Work order: Within the listing below, the lines to output run from the one containing "p.Leu52Ile near target" through the one containing "User: And p.Leu102Val, in CDR3?"; copy them exactly and nothing else.

Given records:
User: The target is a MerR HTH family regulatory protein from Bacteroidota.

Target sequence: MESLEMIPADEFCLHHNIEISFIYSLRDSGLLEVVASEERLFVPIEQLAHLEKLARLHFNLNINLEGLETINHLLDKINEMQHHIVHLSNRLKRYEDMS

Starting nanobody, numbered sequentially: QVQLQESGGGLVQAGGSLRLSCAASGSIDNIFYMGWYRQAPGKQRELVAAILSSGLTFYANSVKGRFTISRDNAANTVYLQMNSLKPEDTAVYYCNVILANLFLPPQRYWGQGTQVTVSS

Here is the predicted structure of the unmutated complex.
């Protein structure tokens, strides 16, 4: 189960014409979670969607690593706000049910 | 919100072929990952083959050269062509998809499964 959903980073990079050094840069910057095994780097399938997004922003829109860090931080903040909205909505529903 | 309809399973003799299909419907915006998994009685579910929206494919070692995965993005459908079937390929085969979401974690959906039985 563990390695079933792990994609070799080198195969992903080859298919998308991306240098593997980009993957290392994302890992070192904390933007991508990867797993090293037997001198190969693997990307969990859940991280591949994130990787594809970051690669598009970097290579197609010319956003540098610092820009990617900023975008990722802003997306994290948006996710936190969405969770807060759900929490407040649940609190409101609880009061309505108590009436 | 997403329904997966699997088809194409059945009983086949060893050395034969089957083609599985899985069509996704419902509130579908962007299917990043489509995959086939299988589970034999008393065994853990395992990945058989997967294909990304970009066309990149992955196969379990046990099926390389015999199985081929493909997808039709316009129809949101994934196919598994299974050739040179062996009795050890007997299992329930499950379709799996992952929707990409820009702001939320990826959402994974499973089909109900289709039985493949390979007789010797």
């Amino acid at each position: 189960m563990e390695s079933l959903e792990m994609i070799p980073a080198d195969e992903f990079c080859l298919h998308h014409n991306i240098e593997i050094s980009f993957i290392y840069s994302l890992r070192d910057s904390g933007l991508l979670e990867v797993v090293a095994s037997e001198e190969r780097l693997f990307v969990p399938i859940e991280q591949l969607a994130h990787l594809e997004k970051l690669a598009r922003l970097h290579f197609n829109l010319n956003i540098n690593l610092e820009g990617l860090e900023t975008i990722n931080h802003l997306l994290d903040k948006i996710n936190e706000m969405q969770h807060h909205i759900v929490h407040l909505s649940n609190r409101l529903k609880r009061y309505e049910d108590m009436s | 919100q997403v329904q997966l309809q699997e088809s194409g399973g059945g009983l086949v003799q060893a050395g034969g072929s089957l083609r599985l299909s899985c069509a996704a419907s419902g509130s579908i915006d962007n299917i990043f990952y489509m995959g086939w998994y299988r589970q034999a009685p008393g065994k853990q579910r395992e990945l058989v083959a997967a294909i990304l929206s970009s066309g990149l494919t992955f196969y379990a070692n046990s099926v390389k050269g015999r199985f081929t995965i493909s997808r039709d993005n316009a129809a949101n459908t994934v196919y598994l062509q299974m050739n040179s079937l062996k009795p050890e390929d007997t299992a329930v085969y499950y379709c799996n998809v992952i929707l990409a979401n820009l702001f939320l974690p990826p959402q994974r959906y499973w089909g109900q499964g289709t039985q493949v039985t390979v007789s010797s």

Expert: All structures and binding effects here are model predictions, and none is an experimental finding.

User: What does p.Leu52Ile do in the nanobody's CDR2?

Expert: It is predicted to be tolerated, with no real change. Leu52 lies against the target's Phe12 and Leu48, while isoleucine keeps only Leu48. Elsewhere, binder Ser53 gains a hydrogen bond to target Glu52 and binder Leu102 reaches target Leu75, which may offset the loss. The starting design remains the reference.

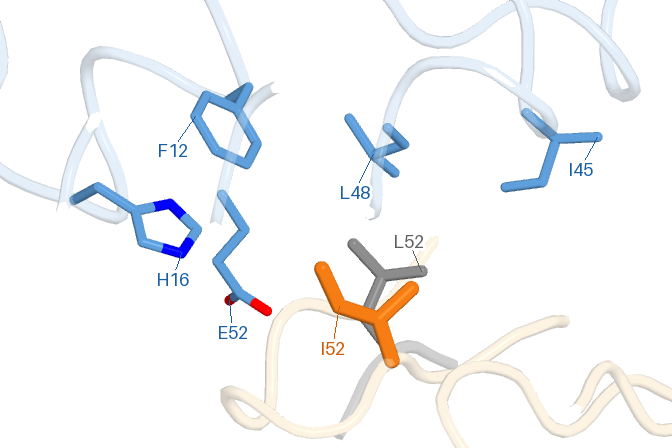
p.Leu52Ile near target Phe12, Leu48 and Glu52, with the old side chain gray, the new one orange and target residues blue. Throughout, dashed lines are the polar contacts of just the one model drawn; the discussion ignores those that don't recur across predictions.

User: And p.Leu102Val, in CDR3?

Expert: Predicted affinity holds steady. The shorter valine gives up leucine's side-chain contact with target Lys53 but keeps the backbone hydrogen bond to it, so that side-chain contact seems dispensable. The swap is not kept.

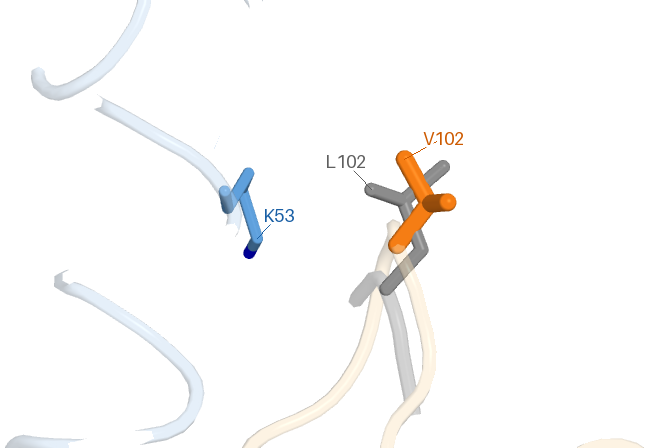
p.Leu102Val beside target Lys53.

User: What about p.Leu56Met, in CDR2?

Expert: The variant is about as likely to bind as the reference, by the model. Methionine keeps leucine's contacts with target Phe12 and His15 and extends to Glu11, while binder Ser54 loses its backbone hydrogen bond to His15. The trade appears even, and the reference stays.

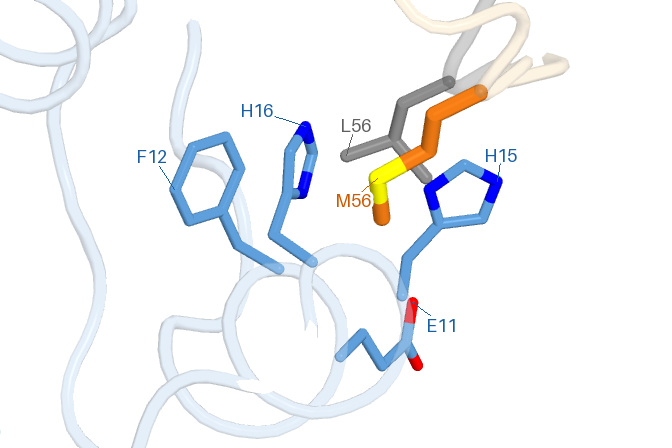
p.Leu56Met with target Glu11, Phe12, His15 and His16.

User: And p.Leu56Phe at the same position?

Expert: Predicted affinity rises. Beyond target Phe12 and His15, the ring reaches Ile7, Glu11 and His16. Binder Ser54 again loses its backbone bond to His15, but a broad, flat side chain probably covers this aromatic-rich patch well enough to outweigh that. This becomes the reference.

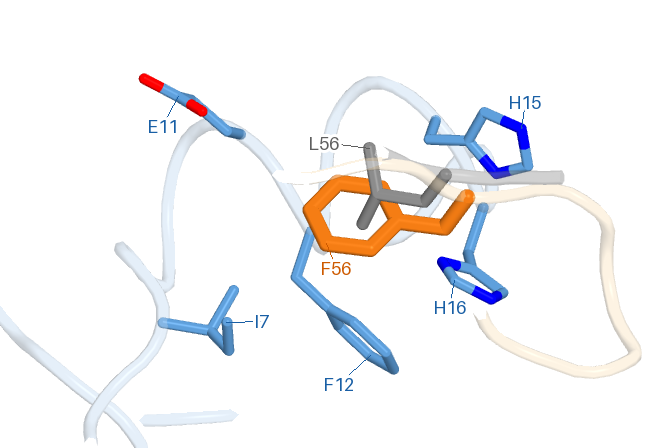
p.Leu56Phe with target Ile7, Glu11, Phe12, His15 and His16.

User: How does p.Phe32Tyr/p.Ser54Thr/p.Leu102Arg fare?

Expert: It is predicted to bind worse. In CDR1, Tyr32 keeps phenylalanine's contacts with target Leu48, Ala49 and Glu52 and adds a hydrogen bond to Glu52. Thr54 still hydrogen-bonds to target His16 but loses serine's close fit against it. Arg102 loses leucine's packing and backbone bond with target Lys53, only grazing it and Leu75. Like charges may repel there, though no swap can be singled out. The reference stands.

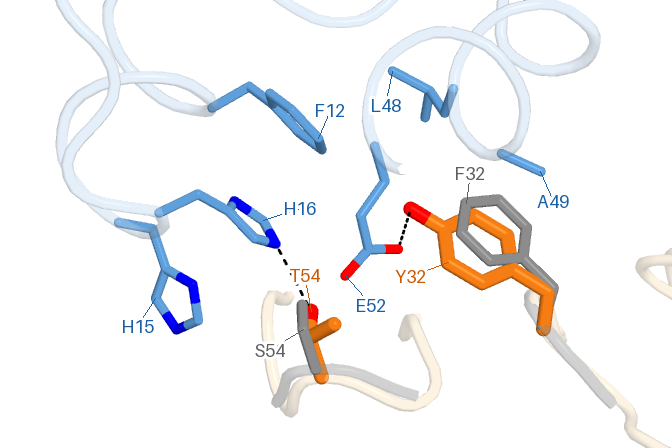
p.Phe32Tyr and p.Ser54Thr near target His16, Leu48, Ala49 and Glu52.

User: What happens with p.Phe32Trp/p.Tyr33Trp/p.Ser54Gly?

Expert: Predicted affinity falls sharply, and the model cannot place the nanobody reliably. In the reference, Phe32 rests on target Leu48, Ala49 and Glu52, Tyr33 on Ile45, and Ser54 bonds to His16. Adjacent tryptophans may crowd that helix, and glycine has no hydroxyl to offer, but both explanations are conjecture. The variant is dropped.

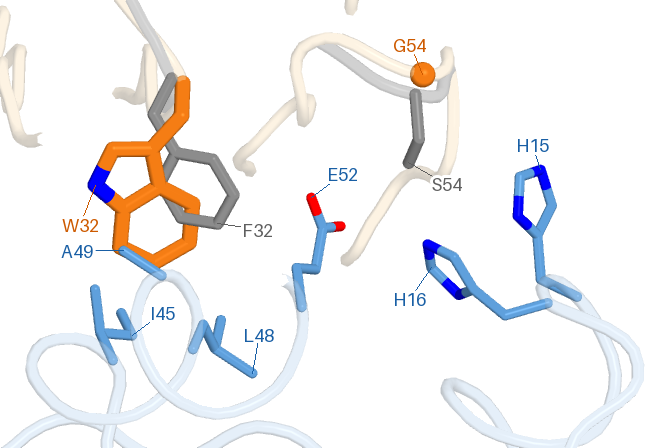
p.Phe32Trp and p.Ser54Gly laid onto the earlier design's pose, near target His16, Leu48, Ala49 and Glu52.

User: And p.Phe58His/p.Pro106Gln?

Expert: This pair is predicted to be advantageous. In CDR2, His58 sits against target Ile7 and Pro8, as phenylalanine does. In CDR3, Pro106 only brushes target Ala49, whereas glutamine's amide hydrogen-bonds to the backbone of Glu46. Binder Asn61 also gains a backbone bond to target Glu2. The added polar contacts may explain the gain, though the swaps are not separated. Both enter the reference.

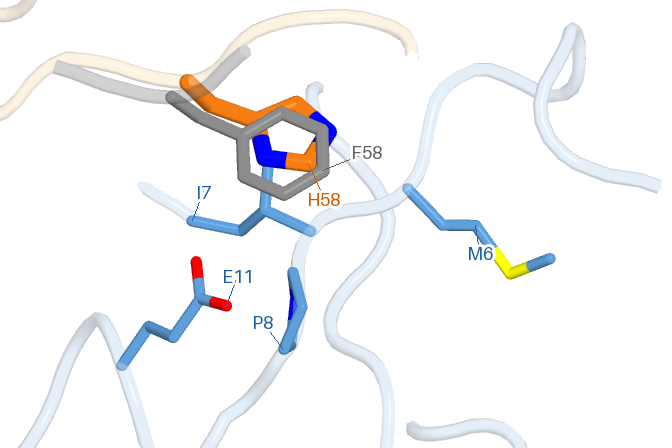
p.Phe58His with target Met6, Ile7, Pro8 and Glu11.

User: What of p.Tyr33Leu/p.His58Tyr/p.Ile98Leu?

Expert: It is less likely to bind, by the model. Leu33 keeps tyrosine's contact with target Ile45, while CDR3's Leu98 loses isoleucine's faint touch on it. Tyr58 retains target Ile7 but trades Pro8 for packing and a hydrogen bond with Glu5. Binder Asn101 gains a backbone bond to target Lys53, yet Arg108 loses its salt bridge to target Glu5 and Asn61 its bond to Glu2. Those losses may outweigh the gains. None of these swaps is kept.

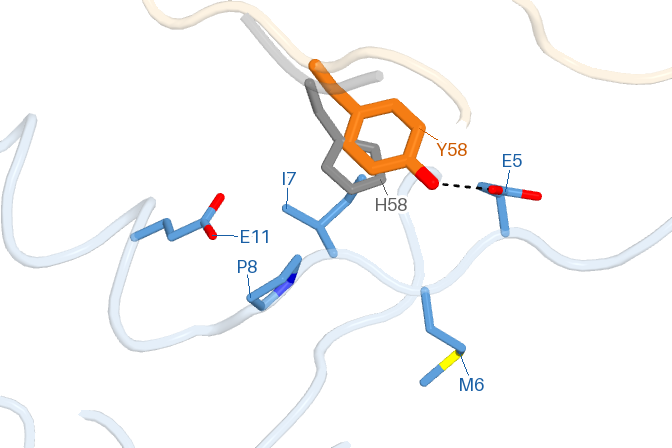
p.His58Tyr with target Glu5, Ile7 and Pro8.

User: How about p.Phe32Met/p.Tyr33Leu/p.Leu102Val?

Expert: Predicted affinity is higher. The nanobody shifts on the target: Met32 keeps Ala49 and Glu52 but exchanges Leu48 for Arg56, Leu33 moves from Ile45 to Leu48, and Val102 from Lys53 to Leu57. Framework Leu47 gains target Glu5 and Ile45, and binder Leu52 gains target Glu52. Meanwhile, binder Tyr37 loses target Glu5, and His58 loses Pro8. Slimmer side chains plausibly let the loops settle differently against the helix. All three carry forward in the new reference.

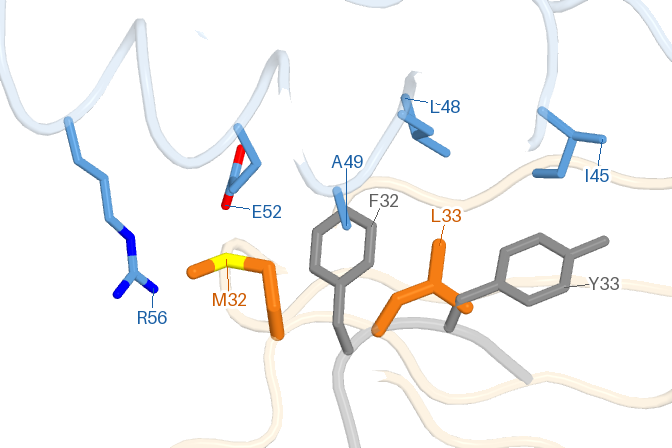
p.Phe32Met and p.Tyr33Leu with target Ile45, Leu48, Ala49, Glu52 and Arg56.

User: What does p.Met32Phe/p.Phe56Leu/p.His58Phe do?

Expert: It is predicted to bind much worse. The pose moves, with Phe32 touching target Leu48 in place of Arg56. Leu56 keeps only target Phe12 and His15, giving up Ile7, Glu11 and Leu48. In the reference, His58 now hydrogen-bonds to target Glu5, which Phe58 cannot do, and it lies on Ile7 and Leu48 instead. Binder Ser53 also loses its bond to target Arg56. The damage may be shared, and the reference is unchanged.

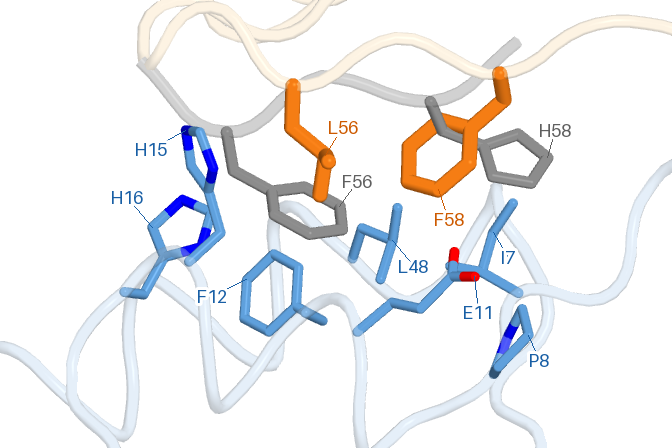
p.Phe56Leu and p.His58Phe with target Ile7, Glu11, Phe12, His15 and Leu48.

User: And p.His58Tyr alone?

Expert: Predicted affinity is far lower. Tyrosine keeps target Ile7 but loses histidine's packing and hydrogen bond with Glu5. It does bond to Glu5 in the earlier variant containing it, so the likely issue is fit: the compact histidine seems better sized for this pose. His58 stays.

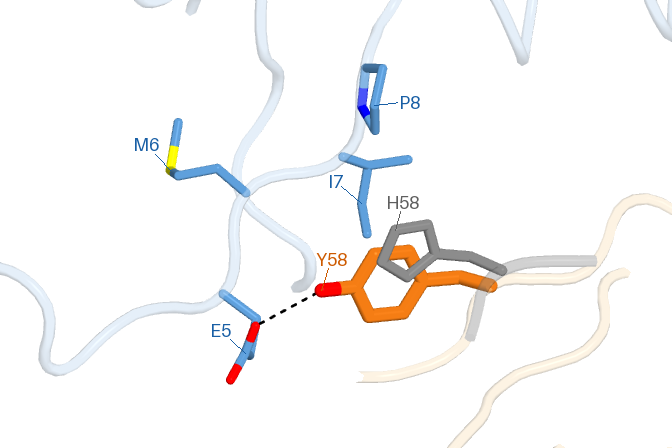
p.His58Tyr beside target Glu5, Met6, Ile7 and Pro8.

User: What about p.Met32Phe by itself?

Response:
p.Leu52Ile near target Phe12, Leu48 and Glu52, with the old side chain gray, the new one orange and target residues blue. Throughout, dashed lines are the polar contacts of just the one model drawn; the discussion ignores those that don't recur across predictions.

User: And p.Leu102Val, in CDR3?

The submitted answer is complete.